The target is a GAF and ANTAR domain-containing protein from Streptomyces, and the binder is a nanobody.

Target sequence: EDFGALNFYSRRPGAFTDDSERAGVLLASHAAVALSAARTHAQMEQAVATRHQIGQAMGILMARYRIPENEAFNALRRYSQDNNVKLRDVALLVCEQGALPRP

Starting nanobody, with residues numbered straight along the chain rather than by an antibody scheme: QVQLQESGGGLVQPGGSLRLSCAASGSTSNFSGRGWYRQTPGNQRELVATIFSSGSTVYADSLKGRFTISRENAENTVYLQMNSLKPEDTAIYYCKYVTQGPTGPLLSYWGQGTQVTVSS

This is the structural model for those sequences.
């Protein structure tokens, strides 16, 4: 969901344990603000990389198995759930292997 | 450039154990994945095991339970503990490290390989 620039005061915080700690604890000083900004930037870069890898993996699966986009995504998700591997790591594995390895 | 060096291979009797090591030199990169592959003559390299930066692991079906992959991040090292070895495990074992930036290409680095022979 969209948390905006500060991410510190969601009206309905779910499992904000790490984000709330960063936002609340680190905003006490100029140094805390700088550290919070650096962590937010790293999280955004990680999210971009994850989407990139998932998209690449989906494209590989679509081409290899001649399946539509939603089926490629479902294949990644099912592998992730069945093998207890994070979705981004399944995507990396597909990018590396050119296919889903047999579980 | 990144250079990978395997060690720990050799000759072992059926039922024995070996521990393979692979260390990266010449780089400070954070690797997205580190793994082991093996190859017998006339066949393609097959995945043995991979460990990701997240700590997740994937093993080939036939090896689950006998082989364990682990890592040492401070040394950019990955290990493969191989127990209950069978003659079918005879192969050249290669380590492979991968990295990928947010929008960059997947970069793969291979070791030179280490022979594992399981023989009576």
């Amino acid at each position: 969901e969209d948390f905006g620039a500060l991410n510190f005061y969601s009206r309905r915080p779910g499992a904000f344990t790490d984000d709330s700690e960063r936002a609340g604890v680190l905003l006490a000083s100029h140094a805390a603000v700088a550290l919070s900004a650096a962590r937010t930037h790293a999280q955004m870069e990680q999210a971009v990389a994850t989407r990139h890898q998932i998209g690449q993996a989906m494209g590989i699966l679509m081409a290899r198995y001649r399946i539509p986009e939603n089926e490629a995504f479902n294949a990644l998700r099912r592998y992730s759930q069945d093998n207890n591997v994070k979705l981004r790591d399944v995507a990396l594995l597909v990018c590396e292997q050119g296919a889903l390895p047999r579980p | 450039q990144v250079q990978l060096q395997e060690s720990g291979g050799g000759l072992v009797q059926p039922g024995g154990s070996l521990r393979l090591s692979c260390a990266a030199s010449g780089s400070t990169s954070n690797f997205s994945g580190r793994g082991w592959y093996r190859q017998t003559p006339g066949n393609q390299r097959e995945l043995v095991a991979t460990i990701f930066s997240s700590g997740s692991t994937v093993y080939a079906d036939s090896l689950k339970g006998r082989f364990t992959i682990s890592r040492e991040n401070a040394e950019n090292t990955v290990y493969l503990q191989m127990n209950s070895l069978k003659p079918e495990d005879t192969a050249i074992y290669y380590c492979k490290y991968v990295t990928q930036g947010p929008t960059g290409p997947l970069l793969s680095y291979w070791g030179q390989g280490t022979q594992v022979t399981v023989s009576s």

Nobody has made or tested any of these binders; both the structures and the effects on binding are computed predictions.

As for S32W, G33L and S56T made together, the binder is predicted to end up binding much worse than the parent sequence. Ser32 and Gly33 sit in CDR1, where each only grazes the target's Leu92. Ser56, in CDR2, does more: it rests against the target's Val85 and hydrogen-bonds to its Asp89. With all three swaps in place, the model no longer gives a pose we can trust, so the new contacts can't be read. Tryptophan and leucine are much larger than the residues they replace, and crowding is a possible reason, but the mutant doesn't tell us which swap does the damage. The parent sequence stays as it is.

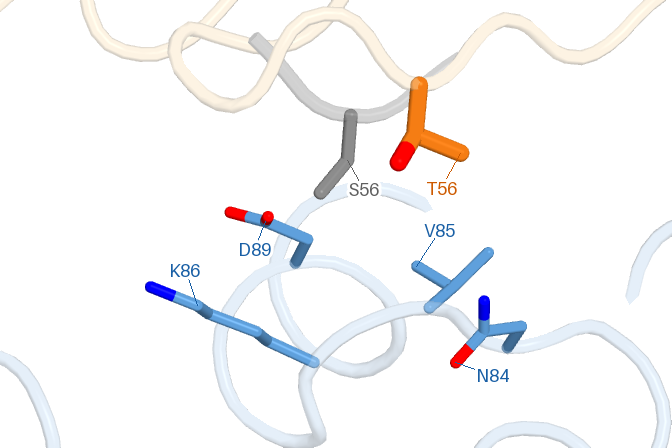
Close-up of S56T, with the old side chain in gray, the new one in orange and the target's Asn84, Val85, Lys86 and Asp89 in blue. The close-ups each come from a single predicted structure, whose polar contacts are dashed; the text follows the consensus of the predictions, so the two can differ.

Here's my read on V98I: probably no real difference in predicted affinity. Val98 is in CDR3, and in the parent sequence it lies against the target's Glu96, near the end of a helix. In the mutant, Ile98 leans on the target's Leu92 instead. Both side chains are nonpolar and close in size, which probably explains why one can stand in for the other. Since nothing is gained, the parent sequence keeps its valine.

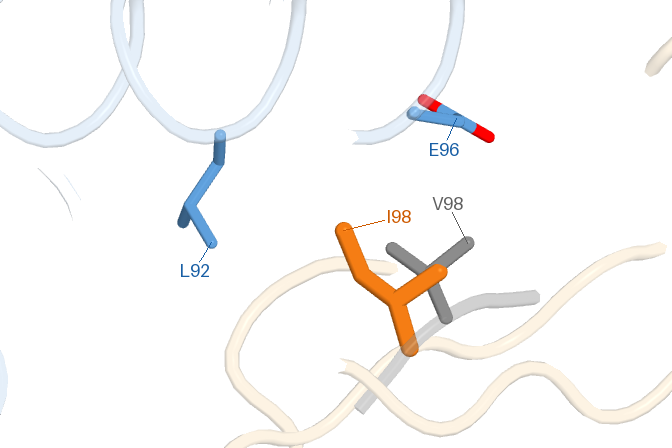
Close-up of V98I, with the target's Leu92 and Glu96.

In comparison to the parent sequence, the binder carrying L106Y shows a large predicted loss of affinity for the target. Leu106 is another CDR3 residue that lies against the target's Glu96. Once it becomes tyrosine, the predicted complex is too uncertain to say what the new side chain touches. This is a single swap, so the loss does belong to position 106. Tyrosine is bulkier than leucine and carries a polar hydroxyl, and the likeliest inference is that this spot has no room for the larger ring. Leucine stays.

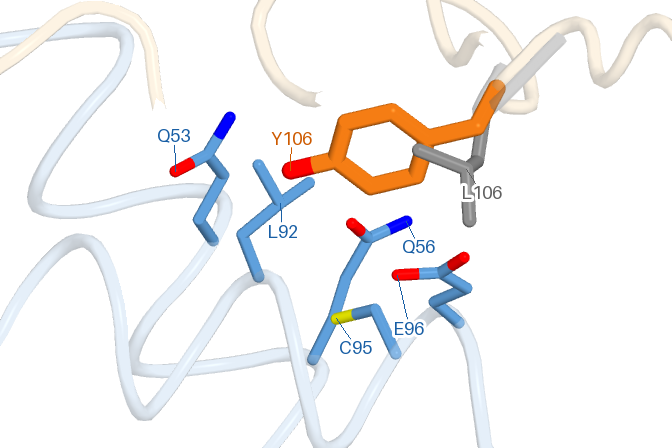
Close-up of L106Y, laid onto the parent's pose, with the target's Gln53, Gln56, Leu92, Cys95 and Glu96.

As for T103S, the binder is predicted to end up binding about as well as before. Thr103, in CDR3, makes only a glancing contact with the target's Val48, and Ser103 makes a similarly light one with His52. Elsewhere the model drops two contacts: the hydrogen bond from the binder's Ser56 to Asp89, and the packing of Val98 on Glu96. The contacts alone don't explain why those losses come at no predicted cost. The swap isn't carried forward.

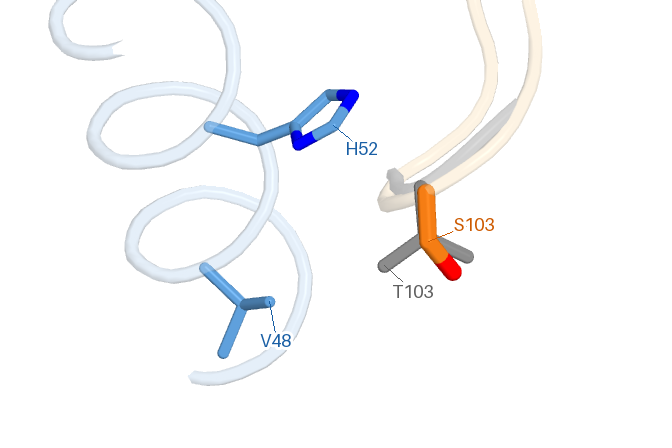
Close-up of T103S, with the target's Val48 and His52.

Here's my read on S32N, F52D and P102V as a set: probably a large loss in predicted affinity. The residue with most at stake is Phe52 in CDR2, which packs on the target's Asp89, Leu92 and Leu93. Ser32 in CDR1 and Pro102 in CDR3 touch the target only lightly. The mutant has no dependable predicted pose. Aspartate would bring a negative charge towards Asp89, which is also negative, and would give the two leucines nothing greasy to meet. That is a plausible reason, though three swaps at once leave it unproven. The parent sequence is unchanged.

Requirement ▸
Find how many lines of the listing include the word "made" and answer with that count by itself.

Solution for this task ▸
2